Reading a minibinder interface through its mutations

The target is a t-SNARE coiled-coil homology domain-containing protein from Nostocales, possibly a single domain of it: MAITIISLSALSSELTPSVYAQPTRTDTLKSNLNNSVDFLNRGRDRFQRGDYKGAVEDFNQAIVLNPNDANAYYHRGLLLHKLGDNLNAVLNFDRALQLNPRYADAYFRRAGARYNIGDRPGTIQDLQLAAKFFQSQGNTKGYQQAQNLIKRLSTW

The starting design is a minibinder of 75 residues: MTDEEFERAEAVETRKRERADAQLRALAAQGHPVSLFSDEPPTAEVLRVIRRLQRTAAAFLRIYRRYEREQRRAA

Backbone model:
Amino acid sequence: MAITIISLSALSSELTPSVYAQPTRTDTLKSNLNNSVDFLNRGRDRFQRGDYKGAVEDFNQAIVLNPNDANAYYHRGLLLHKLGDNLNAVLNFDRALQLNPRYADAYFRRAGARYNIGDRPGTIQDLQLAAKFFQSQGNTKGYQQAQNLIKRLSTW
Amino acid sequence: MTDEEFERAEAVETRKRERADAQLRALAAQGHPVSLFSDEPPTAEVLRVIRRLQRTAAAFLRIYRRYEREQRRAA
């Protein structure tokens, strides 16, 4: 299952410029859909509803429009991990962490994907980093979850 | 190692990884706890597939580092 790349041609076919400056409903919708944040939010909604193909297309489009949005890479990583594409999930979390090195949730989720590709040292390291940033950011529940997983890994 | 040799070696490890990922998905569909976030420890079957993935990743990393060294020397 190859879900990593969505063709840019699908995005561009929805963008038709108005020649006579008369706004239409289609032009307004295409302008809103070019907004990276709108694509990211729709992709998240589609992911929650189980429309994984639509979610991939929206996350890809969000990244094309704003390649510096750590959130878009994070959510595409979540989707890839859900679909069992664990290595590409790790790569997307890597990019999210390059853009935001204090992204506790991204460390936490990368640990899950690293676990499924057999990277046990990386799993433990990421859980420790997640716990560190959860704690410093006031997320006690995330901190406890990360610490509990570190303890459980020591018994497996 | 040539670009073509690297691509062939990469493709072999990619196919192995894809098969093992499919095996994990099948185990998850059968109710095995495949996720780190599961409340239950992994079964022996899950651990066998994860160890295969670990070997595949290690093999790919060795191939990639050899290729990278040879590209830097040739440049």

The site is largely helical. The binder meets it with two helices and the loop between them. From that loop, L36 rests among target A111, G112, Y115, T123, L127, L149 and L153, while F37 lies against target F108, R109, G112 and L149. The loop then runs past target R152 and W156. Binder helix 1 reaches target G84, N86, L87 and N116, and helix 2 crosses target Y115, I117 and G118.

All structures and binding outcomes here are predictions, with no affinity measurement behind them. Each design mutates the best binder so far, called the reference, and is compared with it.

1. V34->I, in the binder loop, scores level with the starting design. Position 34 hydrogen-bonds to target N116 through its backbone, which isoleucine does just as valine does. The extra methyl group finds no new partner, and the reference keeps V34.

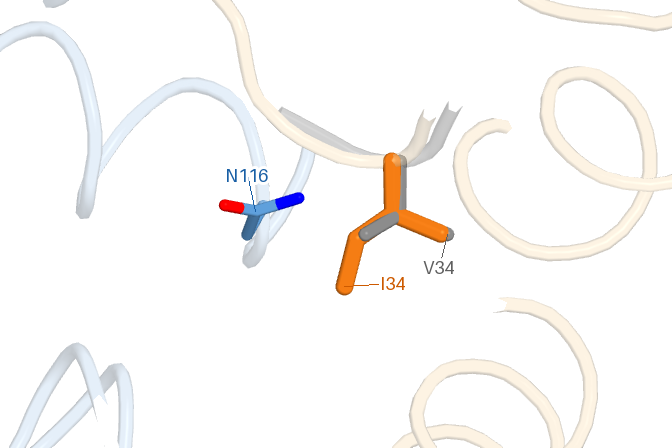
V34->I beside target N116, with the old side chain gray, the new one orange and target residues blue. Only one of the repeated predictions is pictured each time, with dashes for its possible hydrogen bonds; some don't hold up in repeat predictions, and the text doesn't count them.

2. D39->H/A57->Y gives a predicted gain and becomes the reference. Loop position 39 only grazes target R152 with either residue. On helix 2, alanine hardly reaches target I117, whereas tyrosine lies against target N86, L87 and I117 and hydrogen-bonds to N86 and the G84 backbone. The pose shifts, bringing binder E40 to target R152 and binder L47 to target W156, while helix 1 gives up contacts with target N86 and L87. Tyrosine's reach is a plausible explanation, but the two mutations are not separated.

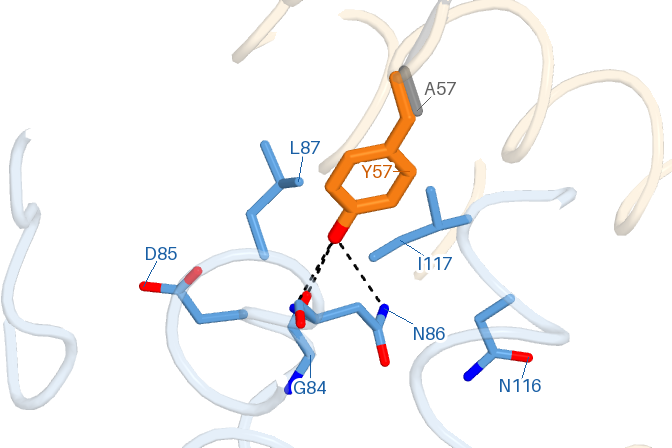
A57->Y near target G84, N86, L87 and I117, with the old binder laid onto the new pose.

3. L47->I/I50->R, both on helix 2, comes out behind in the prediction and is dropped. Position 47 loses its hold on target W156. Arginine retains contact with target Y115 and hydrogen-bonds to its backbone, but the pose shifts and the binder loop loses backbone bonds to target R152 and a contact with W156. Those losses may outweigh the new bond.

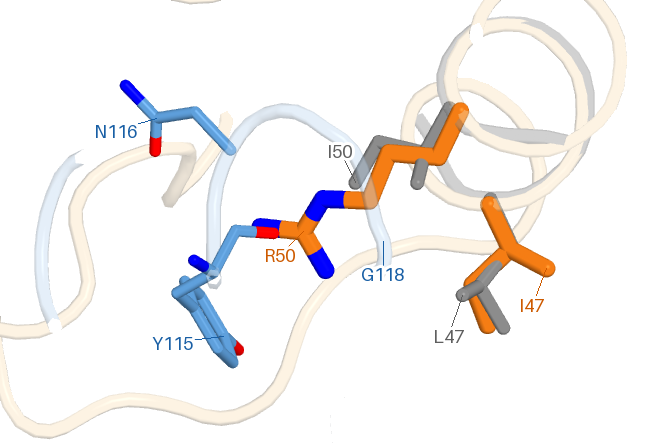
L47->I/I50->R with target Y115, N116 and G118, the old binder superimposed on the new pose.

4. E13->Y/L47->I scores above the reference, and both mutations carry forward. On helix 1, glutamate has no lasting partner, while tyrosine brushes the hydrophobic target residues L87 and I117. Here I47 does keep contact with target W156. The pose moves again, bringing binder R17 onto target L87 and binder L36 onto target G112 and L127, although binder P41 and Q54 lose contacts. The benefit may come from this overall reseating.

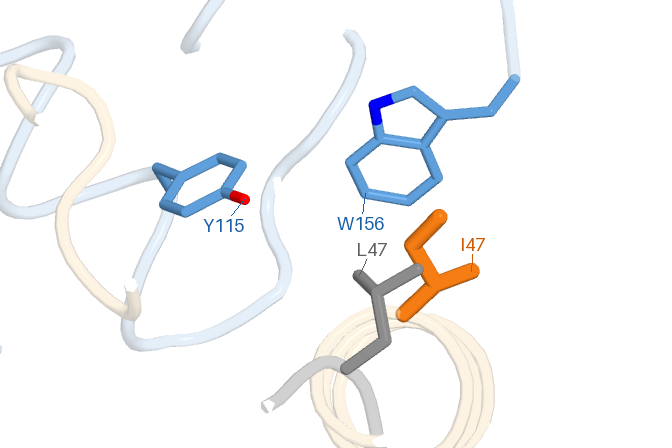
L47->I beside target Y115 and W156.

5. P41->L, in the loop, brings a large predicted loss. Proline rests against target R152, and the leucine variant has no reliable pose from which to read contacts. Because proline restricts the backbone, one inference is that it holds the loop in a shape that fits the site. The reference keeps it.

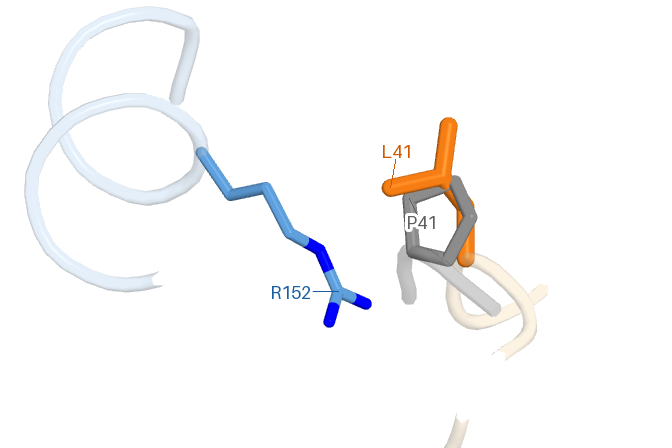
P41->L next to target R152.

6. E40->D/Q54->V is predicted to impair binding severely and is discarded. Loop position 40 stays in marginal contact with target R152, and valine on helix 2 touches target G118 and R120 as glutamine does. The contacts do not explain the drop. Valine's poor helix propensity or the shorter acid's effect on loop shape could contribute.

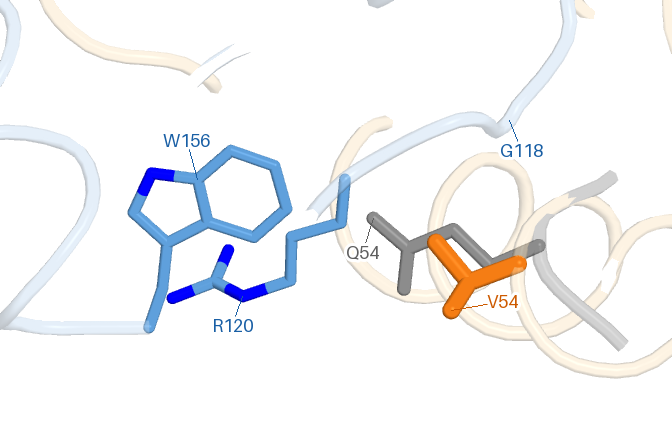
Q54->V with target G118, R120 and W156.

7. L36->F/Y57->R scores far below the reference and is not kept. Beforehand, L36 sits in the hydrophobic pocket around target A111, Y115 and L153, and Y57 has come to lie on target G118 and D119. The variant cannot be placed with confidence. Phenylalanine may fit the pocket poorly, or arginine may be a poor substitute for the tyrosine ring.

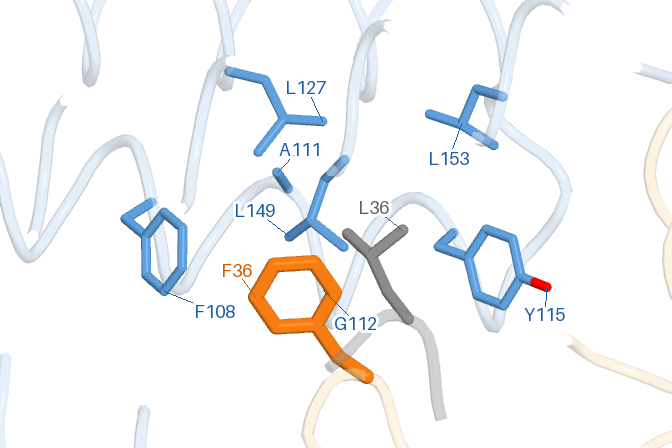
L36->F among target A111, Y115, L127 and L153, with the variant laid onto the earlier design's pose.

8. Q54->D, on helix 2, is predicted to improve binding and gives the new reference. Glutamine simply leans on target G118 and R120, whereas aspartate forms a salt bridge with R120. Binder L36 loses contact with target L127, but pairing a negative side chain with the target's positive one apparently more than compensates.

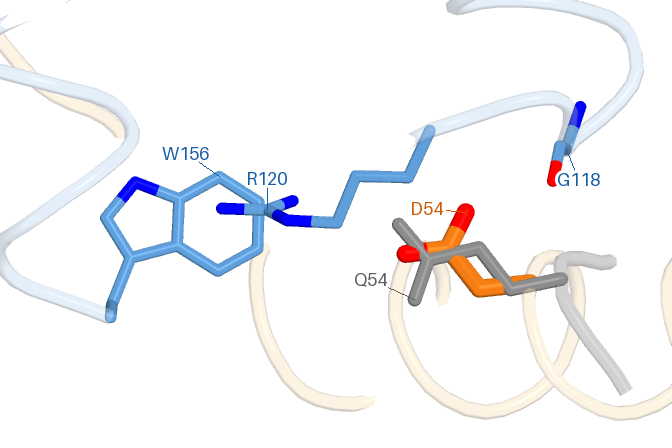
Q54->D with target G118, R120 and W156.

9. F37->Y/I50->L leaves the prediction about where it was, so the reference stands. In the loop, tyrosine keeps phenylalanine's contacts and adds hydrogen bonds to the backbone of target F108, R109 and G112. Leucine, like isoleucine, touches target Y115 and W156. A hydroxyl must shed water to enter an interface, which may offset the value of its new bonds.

········

TASK REQUIREMENTS: The answer is the listing above repeated verbatim, minus its images.

RESPONSE BOX:
Reading a minibinder interface through its mutations

The target is a t-SNARE coiled-coil homology domain-containing protein from Nostocales, possibly a single domain of it: MAITIISLSALSSELTPSVYAQPTRTDTLKSNLNNSVDFLNRGRDRFQRGDYKGAVEDFNQAIVLNPNDANAYYHRGLLLHKLGDNLNAVLNFDRALQLNPRYADAYFRRAGARYNIGDRPGTIQDLQLAAKFFQSQGNTKGYQQAQNLIKRLSTW

The starting design is a minibinder of 75 residues: MTDEEFERAEAVETRKRERADAQLRALAAQGHPVSLFSDEPPTAEVLRVIRRLQRTAAAFLRIYRRYEREQRRAA

Backbone model:
Amino acid sequence: MAITIISLSALSSELTPSVYAQPTRTDTLKSNLNNSVDFLNRGRDRFQRGDYKGAVEDFNQAIVLNPNDANAYYHRGLLLHKLGDNLNAVLNFDRALQLNPRYADAYFRRAGARYNIGDRPGTIQDLQLAAKFFQSQGNTKGYQQAQNLIKRLSTW
Amino acid sequence: MTDEEFERAEAVETRKRERADAQLRALAAQGHPVSLFSDEPPTAEVLRVIRRLQRTAAAFLRIYRRYEREQRRAA
């Protein structure tokens, strides 16, 4: 299952410029859909509803429009991990962490994907980093979850 | 190692990884706890597939580092 790349041609076919400056409903919708944040939010909604193909297309489009949005890479990583594409999930979390090195949730989720590709040292390291940033950011529940997983890994 | 040799070696490890990922998905569909976030420890079957993935990743990393060294020397 190859879900990593969505063709840019699908995005561009929805963008038709108005020649006579008369706004239409289609032009307004295409302008809103070019907004990276709108694509990211729709992709998240589609992911929650189980429309994984639509979610991939929206996350890809969000990244094309704003390649510096750590959130878009994070959510595409979540989707890839859900679909069992664990290595590409790790790569997307890597990019999210390059853009935001204090992204506790991204460390936490990368640990899950690293676990499924057999990277046990990386799993433990990421859980420790997640716990560190959860704690410093006031997320006690995330901190406890990360610490509990570190303890459980020591018994497996 | 040539670009073509690297691509062939990469493709072999990619196919192995894809098969093992499919095996994990099948185990998850059968109710095995495949996720780190599961409340239950992994079964022996899950651990066998994860160890295969670990070997595949290690093999790919060795191939990639050899290729990278040879590209830097040739440049």

The site is largely helical. The binder meets it with two helices and the loop between them. From that loop, L36 rests among target A111, G112, Y115, T123, L127, L149 and L153, while F37 lies against target F108, R109, G112 and L149. The loop then runs past target R152 and W156. Binder helix 1 reaches target G84, N86, L87 and N116, and helix 2 crosses target Y115, I117 and G118.

All structures and binding outcomes here are predictions, with no affinity measurement behind them. Each design mutates the best binder so far, called the reference, and is compared with it.

1. V34->I, in the binder loop, scores level with the starting design. Position 34 hydrogen-bonds to target N116 through its backbone, which isoleucine does just as valine does. The extra methyl group finds no new partner, and the reference keeps V34.

V34->I beside target N116, with the old side chain gray, the new one orange and target residues blue. Only one of the repeated predictions is pictured each time, with dashes for its possible hydrogen bonds; some don't hold up in repeat predictions, and the text doesn't count them.

2. D39->H/A57->Y gives a predicted gain and becomes the reference. Loop position 39 only grazes target R152 with either residue. On helix 2, alanine hardly reaches target I117, whereas tyrosine lies against target N86, L87 and I117 and hydrogen-bonds to N86 and the G84 backbone. The pose shifts, bringing binder E40 to target R152 and binder L47 to target W156, while helix 1 gives up contacts with target N86 and L87. Tyrosine's reach is a plausible explanation, but the two mutations are not separated.

A57->Y near target G84, N86, L87 and I117, with the old binder laid onto the new pose.

3. L47->I/I50->R, both on helix 2, comes out behind in the prediction and is dropped. Position 47 loses its hold on target W156. Arginine retains contact with target Y115 and hydrogen-bonds to its backbone, but the pose shifts and the binder loop loses backbone bonds to target R152 and a contact with W156. Those losses may outweigh the new bond.

L47->I/I50->R with target Y115, N116 and G118, the old binder superimposed on the new pose.

4. E13->Y/L47->I scores above the reference, and both mutations carry forward. On helix 1, glutamate has no lasting partner, while tyrosine brushes the hydrophobic target residues L87 and I117. Here I47 does keep contact with target W156. The pose moves again, bringing binder R17 onto target L87 and binder L36 onto target G112 and L127, although binder P41 and Q54 lose contacts. The benefit may come from this overall reseating.

L47->I beside target Y115 and W156.

5. P41->L, in the loop, brings a large predicted loss. Proline rests against target R152, and the leucine variant has no reliable pose from which to read contacts. Because proline restricts the backbone, one inference is that it holds the loop in a shape that fits the site. The reference keeps it.

P41->L next to target R152.

6. E40->D/Q54->V is predicted to impair binding severely and is discarded. Loop position 40 stays in marginal contact with target R152, and valine on helix 2 touches target G118 and R120 as glutamine does. The contacts do not explain the drop. Valine's poor helix propensity or the shorter acid's effect on loop shape could contribute.

Q54->V with target G118, R120 and W156.

7. L36->F/Y57->R scores far below the reference and is not kept. Beforehand, L36 sits in the hydrophobic pocket around target A111, Y115 and L153, and Y57 has come to lie on target G118 and D119. The variant cannot be placed with confidence. Phenylalanine may fit the pocket poorly, or arginine may be a poor substitute for the tyrosine ring.

L36->F among target A111, Y115, L127 and L153, with the variant laid onto the earlier design's pose.

8. Q54->D, on helix 2, is predicted to improve binding and gives the new reference. Glutamine simply leans on target G118 and R120, whereas aspartate forms a salt bridge with R120. Binder L36 loses contact with target L127, but pairing a negative side chain with the target's positive one apparently more than compensates.

Q54->D with target G118, R120 and W156.

9. F37->Y/I50->L leaves the prediction about where it was, so the reference stands. In the loop, tyrosine keeps phenylalanine's contacts and adds hydrogen bonds to the backbone of target F108, R109 and G112. Leucine, like isoleucine, touches target Y115 and W156. A hydroxyl must shed water to enter an interface, which may offset the value of its new bonds.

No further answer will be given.